Well, what I like about my financial advisor is that he doesn’t do just charts and graphs and tell us, “Your portfolio needs rebalancing.” He forces us to sit down and talk about our lives, which is great. Financial advisors need to get beyond just the finance part. Nobody buys financial advisor services because that’s what they want. They want something else. [FAs] are advising people about their lives. So it’s a whole different ball game.

Was Donald Trump’s becoming president an inflection point?

It was the culmination of an inflection point that took root in the 1970s and 80s, when you started to see corporations being run for their shareholders only and everybody else with a stake in the company losing out. There was the rising cost of things like health care and education. Workers lost out in terms of pay and job security. All that produced the populist movement.

And that’s where Trump stepped in?

Right. He sensed this burgeoning dissatisfaction. He picked up on it and really exploited it. [But] one of the inflection points I think we’re going to see is somewhat of a walk-back of many policies, such as a reversal on [the practice of] stock buybacks, which were legalized in 1982.

With all the talk about a recession en route, should advisors be on the lookout for the inflection point?

Absolutely. We’ve had the longest postwar expansion of the economy. There’s the inverted yield curve. There’s too much stupid money sloshing around in crazy startups.

What could that inflection point be?

I thought it was going to be when Uber’s IPO went underwater, but that didn’t trigger anything. However, there’s WeWork [which just postponed its IPO]; MoviePass, a heavily ventured company, just folded. You’ll see a lot more of that. It’s going to be 1999 all over again [bust after boom]. The signs are there.

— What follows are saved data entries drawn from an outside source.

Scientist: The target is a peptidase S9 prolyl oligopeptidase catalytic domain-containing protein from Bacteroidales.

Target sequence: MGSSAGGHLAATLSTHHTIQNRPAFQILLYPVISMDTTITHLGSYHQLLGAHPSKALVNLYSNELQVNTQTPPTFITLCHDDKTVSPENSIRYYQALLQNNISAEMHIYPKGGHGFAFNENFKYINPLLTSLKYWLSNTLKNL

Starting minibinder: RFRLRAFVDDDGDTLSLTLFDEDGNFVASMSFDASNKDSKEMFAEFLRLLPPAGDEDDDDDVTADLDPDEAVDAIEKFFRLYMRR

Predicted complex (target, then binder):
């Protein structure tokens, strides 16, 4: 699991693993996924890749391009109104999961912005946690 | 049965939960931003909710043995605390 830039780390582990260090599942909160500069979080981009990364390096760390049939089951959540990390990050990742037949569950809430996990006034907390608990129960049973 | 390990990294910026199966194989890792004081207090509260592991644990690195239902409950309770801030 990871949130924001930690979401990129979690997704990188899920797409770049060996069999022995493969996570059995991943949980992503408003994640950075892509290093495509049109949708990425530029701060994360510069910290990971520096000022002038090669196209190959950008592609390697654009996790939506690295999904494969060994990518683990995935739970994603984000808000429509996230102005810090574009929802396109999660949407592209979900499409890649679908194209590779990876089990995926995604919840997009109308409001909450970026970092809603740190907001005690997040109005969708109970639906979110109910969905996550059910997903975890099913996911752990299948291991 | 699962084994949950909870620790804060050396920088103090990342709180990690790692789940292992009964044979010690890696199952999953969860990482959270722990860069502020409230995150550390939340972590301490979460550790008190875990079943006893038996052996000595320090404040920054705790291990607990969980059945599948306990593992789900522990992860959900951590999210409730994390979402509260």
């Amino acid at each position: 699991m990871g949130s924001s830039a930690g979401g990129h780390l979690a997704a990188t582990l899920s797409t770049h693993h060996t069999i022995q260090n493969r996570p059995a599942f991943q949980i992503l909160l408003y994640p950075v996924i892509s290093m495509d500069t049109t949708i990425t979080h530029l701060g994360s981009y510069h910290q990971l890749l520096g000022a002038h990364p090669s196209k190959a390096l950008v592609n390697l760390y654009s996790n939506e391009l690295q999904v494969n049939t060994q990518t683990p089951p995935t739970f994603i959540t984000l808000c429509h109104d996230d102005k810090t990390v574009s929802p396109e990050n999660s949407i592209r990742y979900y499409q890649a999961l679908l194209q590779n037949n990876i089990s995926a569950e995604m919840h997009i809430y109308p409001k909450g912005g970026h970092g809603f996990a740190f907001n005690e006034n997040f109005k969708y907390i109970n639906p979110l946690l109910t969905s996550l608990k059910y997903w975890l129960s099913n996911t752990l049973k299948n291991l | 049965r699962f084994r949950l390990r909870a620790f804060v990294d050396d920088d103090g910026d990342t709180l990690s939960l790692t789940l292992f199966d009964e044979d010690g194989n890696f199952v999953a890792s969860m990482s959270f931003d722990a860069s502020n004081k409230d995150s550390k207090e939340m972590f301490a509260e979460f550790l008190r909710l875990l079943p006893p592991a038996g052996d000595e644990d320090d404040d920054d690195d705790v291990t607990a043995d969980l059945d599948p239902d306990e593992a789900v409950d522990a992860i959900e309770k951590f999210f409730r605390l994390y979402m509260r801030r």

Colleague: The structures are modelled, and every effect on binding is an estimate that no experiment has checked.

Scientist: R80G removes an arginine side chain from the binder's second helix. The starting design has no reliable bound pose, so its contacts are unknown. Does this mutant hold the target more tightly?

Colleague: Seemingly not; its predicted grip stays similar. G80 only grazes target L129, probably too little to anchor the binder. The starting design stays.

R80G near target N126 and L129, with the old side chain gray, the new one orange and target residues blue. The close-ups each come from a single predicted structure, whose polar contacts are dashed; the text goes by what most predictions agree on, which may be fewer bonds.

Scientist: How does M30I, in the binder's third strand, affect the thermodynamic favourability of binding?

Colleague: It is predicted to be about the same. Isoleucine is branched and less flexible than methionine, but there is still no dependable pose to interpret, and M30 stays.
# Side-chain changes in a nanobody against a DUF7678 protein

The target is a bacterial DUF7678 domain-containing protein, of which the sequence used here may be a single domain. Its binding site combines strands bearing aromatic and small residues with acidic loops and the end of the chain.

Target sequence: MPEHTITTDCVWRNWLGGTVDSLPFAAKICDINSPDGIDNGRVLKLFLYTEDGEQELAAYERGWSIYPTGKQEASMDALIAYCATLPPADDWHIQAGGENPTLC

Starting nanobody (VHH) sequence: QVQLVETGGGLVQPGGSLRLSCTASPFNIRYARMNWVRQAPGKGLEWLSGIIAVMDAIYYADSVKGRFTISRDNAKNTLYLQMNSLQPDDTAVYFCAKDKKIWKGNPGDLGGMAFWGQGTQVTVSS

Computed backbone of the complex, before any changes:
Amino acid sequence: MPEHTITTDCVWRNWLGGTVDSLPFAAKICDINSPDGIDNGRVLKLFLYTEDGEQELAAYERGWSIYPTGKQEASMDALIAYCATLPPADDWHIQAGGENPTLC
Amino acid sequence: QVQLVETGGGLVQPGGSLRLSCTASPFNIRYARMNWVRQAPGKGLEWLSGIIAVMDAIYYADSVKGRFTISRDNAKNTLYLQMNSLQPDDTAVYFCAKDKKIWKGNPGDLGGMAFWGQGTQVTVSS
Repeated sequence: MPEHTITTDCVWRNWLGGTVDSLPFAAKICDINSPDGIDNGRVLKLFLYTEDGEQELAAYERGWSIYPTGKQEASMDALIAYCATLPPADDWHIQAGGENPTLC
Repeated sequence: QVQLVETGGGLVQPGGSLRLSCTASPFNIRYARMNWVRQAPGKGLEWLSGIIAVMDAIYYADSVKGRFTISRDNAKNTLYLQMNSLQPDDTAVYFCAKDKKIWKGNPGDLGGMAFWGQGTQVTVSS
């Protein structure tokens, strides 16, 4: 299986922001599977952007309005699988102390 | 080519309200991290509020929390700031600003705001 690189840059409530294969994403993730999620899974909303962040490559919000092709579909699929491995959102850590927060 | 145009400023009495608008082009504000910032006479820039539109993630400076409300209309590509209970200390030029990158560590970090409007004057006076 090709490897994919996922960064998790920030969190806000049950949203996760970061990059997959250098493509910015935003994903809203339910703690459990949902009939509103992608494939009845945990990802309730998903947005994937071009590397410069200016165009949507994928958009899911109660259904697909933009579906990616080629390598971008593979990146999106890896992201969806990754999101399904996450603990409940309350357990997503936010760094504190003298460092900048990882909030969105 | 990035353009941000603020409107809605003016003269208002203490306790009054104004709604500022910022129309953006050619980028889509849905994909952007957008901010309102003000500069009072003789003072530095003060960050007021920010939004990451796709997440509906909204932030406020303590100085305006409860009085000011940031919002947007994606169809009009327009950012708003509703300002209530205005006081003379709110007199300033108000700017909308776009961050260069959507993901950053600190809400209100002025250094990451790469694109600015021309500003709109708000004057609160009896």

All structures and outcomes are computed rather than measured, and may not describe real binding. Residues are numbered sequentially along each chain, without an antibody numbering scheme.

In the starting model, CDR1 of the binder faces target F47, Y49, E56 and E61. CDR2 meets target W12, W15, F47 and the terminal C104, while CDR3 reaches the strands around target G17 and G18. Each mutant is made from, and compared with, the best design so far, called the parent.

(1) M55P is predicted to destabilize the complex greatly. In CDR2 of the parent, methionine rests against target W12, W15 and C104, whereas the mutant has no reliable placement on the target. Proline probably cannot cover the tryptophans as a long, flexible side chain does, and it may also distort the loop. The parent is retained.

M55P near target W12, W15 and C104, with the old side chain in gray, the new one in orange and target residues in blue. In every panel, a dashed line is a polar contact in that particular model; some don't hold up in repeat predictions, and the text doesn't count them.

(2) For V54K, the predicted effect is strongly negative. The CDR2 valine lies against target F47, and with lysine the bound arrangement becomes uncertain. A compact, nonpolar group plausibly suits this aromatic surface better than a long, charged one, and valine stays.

How can financial advisors use spotting an inflection point in recommending an investment to clients?

Looking at inflection points isn’t about [making] predictions. It’s more of opening your mind so you’re prepared for what unfolds. But the idea of inflection points can help inform where you put the more speculative parts of your portfolio. If you’re going to take a few risky bets, that’s where it can be really helpful because you can begin to see early evidence of certain things bubbling up.

And then what?

You want to have small investments you can exercise over time so that when the inflection point comes, it doesn’t take you by surprise because you’ve been watching it all along.

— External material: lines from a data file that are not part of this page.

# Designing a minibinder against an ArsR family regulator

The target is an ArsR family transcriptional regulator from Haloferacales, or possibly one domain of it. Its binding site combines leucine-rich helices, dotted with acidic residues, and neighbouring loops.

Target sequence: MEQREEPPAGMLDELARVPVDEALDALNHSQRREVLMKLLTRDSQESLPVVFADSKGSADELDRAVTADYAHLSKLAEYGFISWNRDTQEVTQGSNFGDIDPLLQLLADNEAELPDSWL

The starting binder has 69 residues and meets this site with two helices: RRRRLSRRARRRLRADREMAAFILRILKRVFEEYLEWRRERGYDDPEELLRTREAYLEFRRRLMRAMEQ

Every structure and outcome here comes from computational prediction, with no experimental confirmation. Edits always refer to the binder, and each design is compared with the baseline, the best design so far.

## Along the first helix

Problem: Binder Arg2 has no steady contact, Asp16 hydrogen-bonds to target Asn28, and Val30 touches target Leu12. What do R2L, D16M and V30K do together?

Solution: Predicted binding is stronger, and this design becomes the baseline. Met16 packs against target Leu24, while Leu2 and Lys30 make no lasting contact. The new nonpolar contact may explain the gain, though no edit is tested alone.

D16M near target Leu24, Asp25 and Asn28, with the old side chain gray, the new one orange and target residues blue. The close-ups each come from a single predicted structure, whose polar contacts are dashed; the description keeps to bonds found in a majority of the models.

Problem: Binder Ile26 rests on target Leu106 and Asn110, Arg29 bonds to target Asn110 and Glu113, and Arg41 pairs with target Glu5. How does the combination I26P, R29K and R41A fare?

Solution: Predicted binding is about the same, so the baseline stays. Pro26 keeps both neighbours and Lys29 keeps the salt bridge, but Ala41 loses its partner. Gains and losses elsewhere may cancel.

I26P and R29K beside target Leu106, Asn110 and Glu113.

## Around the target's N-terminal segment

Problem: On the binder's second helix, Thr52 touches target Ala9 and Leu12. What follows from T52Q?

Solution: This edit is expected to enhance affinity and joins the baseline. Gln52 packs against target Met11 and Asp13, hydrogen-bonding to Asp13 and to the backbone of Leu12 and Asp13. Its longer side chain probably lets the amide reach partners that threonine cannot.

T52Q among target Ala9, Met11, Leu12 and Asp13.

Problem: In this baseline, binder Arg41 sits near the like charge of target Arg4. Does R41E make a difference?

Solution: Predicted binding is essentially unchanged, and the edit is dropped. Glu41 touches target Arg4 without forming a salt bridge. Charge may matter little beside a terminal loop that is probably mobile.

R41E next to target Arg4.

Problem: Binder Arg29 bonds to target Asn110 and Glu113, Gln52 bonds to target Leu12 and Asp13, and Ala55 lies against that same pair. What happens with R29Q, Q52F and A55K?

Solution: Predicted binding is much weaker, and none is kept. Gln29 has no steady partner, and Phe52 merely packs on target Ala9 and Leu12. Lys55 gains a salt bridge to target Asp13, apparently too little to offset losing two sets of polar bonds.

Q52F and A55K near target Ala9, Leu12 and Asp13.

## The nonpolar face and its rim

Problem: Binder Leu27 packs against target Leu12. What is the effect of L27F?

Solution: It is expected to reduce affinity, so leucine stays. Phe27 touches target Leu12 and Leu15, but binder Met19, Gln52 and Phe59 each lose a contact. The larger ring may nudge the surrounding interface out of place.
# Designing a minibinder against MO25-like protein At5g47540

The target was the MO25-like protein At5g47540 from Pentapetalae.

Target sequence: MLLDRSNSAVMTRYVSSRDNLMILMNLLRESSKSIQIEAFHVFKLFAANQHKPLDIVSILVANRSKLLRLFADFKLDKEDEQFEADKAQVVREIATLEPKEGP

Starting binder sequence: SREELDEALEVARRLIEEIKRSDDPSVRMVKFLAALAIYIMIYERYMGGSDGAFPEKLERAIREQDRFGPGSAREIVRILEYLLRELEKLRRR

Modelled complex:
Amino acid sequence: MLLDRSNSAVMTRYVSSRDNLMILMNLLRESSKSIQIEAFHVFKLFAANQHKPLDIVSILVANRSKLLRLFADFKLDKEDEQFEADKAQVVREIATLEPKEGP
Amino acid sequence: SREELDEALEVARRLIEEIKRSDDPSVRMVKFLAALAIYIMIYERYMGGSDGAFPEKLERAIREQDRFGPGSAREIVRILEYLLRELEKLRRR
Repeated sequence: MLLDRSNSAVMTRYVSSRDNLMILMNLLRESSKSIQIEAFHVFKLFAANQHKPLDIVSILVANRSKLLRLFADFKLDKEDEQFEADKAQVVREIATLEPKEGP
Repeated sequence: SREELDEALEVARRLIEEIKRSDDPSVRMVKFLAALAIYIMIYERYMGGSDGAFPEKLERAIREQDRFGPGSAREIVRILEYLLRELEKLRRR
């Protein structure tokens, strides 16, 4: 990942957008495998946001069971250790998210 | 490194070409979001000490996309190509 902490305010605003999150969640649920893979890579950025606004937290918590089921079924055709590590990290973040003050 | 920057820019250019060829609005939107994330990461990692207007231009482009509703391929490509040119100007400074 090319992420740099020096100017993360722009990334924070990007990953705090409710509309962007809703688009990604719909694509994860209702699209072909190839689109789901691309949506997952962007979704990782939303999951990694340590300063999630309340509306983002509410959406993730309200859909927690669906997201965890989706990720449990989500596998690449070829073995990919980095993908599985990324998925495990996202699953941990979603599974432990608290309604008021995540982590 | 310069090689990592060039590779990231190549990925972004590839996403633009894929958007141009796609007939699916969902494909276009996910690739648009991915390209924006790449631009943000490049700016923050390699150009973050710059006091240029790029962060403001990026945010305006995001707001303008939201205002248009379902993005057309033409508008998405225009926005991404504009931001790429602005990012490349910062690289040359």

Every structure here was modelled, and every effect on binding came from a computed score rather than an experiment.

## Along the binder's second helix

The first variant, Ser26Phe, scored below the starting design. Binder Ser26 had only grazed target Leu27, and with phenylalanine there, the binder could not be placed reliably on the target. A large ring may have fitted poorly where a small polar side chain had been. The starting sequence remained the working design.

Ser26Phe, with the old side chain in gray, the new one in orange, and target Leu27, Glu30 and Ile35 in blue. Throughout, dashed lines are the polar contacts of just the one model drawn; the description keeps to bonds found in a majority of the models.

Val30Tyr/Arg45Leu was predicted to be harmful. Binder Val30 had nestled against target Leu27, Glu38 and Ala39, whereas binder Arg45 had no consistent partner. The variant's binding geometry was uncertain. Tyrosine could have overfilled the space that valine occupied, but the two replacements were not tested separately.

How would a financial advisor know that an inflection point critical to their own practice is about to happen?

If the average age of your client base is getting older, that’s one very strong signal. Another is that people stop looking to you for managing as much of their portfolio as they used to; for example, if you used to manage 80% of their wealth and now you’re down to 40%.

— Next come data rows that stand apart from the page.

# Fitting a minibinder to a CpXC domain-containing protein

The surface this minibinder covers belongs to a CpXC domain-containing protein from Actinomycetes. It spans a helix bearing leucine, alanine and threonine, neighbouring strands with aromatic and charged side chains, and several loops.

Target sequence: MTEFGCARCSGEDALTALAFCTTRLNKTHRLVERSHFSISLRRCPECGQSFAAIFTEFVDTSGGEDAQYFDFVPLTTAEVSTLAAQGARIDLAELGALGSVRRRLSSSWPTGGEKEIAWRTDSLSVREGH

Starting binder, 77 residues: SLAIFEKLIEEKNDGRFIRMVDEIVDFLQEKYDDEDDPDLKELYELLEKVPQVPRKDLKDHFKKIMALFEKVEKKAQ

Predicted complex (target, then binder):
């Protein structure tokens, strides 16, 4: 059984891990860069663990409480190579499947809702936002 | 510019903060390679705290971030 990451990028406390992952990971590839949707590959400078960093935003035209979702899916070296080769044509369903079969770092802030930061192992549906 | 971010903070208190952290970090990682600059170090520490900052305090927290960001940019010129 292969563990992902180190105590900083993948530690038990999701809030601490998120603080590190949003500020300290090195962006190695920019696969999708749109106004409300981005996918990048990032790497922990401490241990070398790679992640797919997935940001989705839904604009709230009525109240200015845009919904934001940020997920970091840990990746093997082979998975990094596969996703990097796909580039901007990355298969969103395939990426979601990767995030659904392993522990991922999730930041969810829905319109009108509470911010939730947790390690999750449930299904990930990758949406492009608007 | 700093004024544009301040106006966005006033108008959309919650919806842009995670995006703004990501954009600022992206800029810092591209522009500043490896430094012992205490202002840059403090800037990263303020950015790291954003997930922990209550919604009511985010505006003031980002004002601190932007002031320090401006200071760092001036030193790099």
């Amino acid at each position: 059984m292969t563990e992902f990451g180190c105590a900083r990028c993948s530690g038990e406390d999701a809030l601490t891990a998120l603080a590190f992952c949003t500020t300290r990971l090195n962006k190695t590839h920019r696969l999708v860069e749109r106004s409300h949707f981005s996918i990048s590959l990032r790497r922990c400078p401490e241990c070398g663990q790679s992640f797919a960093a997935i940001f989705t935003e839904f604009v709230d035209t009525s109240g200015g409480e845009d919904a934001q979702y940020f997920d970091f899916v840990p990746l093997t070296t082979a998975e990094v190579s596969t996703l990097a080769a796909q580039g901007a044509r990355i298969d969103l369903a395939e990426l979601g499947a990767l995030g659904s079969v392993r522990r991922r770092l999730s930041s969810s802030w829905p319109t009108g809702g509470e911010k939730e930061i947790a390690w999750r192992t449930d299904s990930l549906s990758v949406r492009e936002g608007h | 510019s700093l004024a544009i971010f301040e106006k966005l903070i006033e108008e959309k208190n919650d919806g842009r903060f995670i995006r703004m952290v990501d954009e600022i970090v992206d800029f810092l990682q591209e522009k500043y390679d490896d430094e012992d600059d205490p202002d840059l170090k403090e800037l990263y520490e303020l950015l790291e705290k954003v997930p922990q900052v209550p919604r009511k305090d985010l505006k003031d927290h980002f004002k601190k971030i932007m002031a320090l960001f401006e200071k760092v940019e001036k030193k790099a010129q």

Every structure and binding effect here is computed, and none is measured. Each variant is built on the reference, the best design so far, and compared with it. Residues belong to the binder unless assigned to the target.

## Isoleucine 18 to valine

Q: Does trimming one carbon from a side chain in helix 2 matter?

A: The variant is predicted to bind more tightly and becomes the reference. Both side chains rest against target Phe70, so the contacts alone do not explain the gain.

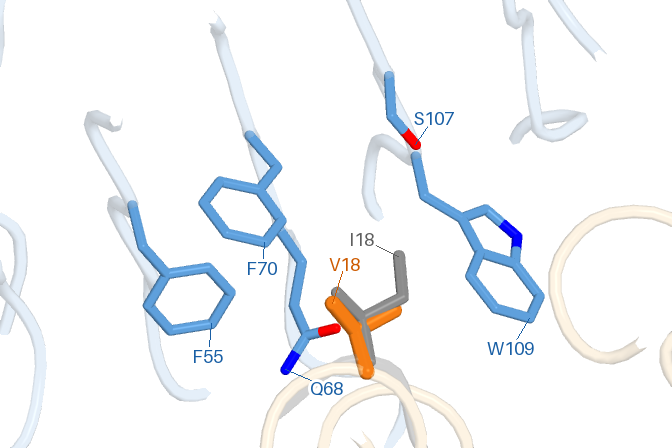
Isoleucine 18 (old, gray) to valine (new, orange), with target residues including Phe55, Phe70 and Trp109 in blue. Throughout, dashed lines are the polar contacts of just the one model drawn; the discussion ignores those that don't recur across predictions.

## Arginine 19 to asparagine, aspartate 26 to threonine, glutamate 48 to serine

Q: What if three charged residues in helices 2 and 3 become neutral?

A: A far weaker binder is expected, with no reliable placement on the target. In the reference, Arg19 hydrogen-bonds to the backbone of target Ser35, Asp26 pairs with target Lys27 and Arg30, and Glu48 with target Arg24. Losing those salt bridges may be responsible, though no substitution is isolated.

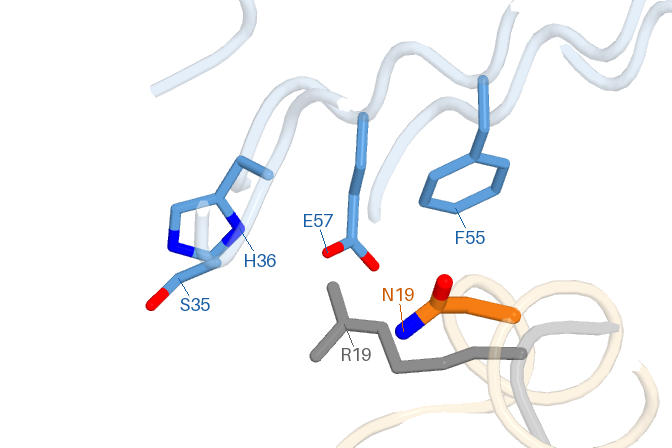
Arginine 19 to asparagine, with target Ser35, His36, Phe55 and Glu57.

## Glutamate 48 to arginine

You’ve forecast that in India, traditional banking will be disappearing. What about banks in the U.S.?

A lot of traditional banking is being challenged. But disruption comes at you from the corners, from little slices that get disintermediated rather than a wholesale transformation of the entire model. It’s things like robo investing. Banking is [intent] on moving into the payment space. It’s a very rich market that a lot of new entrants have picked as a place they want to focus on.

Please discuss the notion of “get out of the building,” which you espouse in your book.

If you really want to understand what’s happening with your clients and the greater environment, you have to get out there where the changes are occurring. Get out of your email, get out of focusing on your desk — look at what’s actually going on. You might pick up on something. You’ll hear early what the changes are. You’re more likely to see the anomalies.

What should your attitude be, then?

What you want isn’t the right answer. What you want is the right question — seeing something and saying, “That’s funny [peculiar].” It’s a signal that your assumptions might need to be updated.

When one thing shifts, a whole bunch of other things start to shift, too. Things that you thought were true may be less and less so over time.